**AIM OF THE TASK**
A single figure is required: the number of lines in the listing below containing the word "salt".
^^^^^^^^
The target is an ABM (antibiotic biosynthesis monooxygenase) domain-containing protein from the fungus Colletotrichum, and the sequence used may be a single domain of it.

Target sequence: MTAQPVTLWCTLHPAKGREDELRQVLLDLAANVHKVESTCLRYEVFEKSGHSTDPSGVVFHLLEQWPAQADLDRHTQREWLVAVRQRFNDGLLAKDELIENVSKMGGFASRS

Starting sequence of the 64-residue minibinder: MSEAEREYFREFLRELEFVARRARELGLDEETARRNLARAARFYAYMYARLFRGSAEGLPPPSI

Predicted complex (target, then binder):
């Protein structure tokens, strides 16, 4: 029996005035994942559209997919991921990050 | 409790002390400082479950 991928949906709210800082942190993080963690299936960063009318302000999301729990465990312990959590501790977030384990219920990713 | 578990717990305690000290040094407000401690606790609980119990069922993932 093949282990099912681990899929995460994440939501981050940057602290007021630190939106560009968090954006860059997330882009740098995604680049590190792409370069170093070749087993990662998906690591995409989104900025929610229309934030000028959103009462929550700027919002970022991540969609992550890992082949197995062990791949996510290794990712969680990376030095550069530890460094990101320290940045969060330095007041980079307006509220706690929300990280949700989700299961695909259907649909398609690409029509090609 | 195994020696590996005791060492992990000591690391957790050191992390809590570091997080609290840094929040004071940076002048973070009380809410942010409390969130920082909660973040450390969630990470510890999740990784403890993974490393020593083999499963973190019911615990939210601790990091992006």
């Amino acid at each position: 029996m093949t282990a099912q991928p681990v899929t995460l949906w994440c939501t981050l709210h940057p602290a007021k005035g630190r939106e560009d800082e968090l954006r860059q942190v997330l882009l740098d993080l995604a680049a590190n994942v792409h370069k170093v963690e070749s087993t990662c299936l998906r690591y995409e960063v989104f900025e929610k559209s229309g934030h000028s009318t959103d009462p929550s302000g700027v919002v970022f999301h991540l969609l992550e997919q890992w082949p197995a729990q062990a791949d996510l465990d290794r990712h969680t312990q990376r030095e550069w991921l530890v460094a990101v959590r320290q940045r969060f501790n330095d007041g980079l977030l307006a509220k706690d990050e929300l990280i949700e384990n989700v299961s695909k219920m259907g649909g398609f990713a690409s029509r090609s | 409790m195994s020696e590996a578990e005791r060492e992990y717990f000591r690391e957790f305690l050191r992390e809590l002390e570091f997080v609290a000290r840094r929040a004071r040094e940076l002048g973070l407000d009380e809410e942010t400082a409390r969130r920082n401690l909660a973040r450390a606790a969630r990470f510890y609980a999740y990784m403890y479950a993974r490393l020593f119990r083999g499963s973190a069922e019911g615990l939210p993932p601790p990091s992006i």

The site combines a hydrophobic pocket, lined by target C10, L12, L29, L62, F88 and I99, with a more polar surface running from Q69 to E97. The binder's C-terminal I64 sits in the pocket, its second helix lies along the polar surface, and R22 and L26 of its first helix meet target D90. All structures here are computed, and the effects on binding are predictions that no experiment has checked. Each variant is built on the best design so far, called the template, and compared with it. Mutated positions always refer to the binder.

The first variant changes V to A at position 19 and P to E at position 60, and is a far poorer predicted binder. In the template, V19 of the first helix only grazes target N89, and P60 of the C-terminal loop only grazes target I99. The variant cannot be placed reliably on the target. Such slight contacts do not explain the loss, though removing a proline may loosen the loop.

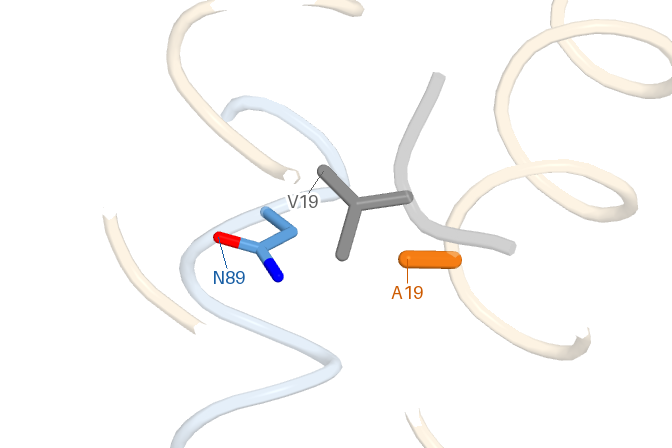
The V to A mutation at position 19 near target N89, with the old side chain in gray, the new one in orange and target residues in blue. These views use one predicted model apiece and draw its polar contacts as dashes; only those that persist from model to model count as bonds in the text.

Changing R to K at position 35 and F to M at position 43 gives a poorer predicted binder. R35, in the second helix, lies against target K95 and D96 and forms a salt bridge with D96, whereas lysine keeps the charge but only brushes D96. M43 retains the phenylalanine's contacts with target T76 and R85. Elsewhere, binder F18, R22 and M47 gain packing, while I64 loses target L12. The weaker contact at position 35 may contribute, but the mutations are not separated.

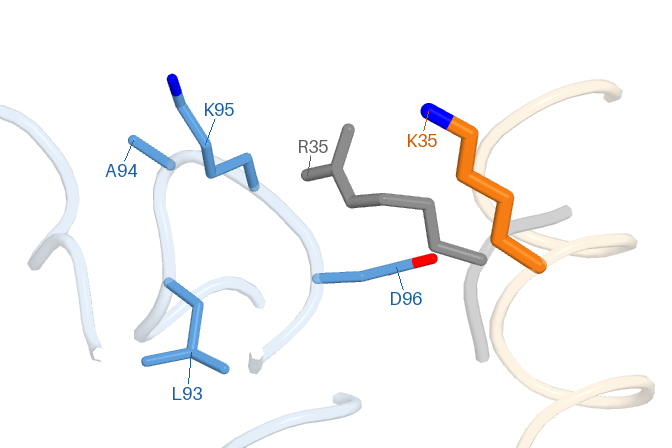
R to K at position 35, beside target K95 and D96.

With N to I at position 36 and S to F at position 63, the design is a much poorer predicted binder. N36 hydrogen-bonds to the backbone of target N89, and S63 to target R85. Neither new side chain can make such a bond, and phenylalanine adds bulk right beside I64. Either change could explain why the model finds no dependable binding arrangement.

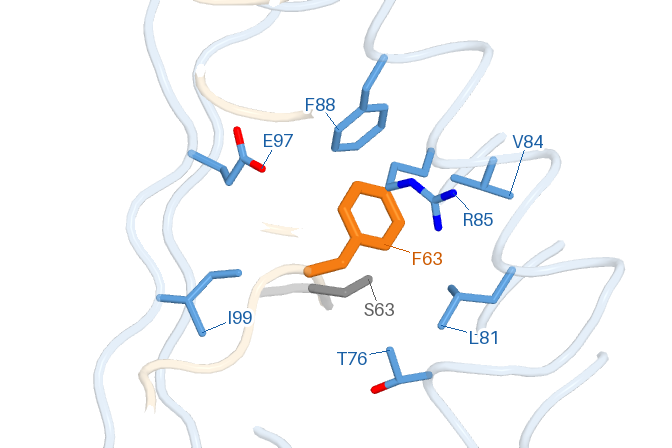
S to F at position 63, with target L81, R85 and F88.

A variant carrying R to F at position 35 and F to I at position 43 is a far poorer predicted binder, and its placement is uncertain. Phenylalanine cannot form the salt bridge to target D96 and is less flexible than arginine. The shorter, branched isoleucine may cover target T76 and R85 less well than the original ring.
^^^^^^^^
**EXPECTED ANSWER**
2